Propranolol is a nonselective beta-adrenergic receptor antagonist. A multicenter, randomized, double-blind, placebo-controlled, parallel-group, phase 2b trial enrolled participants aged 18 to 65 years with temporomandibular disorder myalgia to evaluate efficacy and safety of propranolol compared with placebo in reducing facial pain. Participants were randomized 1:1 to either extended-release propranolol hydrochloride (60 mg, BID) or placebo. The primary endpoint was change in facial pain index (FPI = facial pain intensity multiplied by facial pain duration, divided by 100). Efficacy was analyzed as a mean change in FPI from randomization to week 9 and as the proportion of participants with ≥30% or ≥50% reductions in FPI at week 9. Regression models tested for treatment-group differences adjusting for study site, sex, race, and FPI at randomization. Of 299 participants screened, 200 were randomized; 199 had at least one postrandomization FPI measurement and were included in intention-to-treat analysis. At week 9, model-adjusted reductions in mean FPI did not differ significantly between treatment groups (-1.8, 95% CL: -6.2, 2.6; P = 0.41). However, the proportion with a ≥30% reduction in FPI was significantly greater for propranolol (69.0%) than placebo (52.6%), and the associated number-needed-to-treat was 6.1 (P = 0.03). Propranolol was likewise efficacious for a ≥50% reduction in FPI (number-needed-to-treat = 6.1, P = 0.03). Adverse event rates were similar between treatment groups, except for more frequent fatigue, dizziness, and sleep disorder in the propranolol group. Propranolol was not different from placebo in reducing mean FPI but was efficacious in achieving ≥30% and ≥50% FPI reductions after 9 weeks of treatment among temporomandibular disorder participants.

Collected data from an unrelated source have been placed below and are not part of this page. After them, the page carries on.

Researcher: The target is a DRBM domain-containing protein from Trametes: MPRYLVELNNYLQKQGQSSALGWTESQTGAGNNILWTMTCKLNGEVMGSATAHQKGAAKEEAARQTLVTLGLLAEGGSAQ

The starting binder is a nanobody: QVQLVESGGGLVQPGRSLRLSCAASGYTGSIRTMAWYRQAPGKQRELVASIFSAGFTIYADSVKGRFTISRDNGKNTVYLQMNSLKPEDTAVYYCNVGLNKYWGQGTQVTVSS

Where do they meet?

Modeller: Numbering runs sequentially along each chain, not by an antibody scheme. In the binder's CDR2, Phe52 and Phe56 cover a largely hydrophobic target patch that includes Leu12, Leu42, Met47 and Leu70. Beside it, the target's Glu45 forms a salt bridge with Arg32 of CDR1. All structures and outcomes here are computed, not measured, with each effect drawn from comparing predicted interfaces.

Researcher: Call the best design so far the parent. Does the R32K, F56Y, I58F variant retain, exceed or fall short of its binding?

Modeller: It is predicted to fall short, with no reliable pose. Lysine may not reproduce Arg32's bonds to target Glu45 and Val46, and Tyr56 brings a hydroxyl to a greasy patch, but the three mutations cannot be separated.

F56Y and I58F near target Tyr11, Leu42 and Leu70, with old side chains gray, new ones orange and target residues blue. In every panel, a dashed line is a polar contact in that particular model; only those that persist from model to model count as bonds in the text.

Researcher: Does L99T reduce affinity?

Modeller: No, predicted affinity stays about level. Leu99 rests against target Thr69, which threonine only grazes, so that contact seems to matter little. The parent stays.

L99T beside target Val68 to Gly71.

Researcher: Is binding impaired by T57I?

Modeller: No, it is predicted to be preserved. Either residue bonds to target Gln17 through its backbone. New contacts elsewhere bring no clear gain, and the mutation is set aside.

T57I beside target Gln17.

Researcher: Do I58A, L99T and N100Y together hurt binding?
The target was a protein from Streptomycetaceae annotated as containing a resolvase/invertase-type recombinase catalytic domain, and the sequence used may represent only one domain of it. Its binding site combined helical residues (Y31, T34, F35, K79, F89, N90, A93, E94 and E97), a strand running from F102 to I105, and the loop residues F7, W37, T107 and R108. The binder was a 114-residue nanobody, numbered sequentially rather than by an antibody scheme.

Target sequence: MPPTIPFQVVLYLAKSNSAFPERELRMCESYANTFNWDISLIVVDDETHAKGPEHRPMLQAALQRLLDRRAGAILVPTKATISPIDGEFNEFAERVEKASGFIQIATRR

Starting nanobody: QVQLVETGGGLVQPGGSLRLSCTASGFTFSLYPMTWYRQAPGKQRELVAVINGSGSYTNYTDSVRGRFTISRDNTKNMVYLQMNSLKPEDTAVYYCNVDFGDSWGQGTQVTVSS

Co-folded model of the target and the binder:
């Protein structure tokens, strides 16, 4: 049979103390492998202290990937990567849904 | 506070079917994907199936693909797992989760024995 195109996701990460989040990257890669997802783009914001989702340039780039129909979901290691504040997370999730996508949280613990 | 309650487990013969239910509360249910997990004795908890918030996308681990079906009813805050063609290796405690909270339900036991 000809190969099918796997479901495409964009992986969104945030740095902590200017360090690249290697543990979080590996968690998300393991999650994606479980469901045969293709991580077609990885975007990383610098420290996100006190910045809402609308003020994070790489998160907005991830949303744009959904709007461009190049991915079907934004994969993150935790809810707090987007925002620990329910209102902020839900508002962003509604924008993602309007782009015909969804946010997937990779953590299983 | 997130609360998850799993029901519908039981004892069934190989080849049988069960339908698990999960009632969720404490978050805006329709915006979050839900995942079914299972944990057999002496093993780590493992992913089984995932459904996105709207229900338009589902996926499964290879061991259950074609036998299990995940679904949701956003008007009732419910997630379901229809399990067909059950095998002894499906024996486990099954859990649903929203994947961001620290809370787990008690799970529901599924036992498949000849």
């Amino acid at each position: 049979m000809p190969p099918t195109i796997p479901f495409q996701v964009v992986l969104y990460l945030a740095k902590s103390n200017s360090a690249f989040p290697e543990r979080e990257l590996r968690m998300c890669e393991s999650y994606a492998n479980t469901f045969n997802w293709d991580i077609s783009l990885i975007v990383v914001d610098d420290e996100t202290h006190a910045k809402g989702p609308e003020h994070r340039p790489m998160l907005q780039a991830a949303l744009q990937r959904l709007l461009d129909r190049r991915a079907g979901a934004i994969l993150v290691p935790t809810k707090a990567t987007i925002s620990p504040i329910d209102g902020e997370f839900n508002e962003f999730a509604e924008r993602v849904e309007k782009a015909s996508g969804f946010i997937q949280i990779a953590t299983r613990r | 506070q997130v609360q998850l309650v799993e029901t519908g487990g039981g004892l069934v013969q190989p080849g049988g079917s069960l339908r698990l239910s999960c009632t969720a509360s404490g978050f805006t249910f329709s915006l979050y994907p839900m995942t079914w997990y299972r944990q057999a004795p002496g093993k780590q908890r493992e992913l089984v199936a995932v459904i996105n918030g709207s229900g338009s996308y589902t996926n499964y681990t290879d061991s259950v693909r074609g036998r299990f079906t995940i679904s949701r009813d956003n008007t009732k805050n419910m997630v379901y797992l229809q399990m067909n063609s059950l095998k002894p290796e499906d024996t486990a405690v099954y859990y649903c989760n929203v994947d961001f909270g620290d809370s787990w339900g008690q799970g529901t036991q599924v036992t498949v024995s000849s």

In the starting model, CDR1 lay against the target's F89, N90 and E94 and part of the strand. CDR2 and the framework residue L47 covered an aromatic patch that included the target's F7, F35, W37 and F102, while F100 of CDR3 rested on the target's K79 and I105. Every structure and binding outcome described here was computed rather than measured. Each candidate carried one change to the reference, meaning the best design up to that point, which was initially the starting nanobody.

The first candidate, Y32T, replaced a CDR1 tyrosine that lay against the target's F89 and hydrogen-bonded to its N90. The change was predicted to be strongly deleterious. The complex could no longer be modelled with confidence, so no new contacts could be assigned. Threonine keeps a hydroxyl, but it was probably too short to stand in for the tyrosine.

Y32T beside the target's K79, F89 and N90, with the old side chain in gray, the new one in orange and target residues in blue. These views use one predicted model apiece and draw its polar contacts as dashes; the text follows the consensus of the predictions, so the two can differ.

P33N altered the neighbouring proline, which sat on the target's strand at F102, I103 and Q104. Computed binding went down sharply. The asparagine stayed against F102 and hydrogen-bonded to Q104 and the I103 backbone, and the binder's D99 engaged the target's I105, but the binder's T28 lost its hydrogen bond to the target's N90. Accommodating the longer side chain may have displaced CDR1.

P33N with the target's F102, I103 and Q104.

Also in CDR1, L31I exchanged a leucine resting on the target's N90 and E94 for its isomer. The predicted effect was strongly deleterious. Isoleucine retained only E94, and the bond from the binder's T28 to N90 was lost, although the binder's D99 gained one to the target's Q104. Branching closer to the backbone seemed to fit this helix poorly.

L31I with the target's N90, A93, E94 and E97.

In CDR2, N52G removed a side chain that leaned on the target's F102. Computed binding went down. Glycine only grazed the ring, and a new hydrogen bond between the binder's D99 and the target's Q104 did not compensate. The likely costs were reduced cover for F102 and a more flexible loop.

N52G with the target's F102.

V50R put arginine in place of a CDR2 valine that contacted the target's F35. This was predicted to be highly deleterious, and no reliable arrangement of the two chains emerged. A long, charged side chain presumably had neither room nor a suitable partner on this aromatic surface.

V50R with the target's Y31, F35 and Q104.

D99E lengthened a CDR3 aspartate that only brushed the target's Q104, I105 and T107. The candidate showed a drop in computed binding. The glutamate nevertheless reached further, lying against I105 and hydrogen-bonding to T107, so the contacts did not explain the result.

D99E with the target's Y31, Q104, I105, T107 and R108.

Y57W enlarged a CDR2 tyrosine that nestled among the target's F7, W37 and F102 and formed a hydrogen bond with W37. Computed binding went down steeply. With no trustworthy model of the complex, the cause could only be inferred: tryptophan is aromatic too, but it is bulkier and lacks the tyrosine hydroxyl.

普萘洛尔是一种非选择性β肾上腺素能受体拮抗剂。一项多中心、随机、双盲、安慰剂对照、平行组、2b 期临床试验招募了年龄在 18 岁至 65 岁之间的颞下颌关节紊乱肌痛患者,以评估普萘洛尔与安慰剂相比在减轻面部疼痛方面的疗效和安全性。参与者按 1:1 随机分配至盐酸普萘洛尔缓释片(60mg,bid)或安慰剂组。主要终点为面部疼痛指数(FPI=面部疼痛强度乘以面部疼痛持续时间,再除以 100)的变化。疗效分析为从随机分组到第 9 周时 FPI 的平均变化,以及第 9 周时 FPI 降低≥30%或≥50%的参与者比例。回归模型测试了调整研究地点、性别、种族和随机分组时 FPI 后治疗组之间的差异。在 299 名筛选的参与者中,有 200 名被随机分组;199 名至少有一次随机分组后的 FPI 测量值,并纳入意向治疗分析。在第 9 周时,治疗组间 FPI 的平均降低无显著差异(-1.8,95%CL:-6.2,2.6;P=0.41)。然而,普萘洛尔组 FPI 降低≥30%的比例显著高于安慰剂组(69.0%比 52.6%),相应的需要治疗人数为 6.1(P=0.03)。普萘洛尔对 FPI 降低≥50%也同样有效(需要治疗人数=6.1,P=0.03)。除了普萘洛尔组更频繁的疲劳、头晕和睡眠障碍外,两组的不良事件发生率相似。普萘洛尔在降低平均 FPI 方面与安慰剂无差异,但在治疗 9 周后,在颞下颌关节紊乱患者中,普萘洛尔在实现 FPI 降低≥30%和≥50%方面更有效。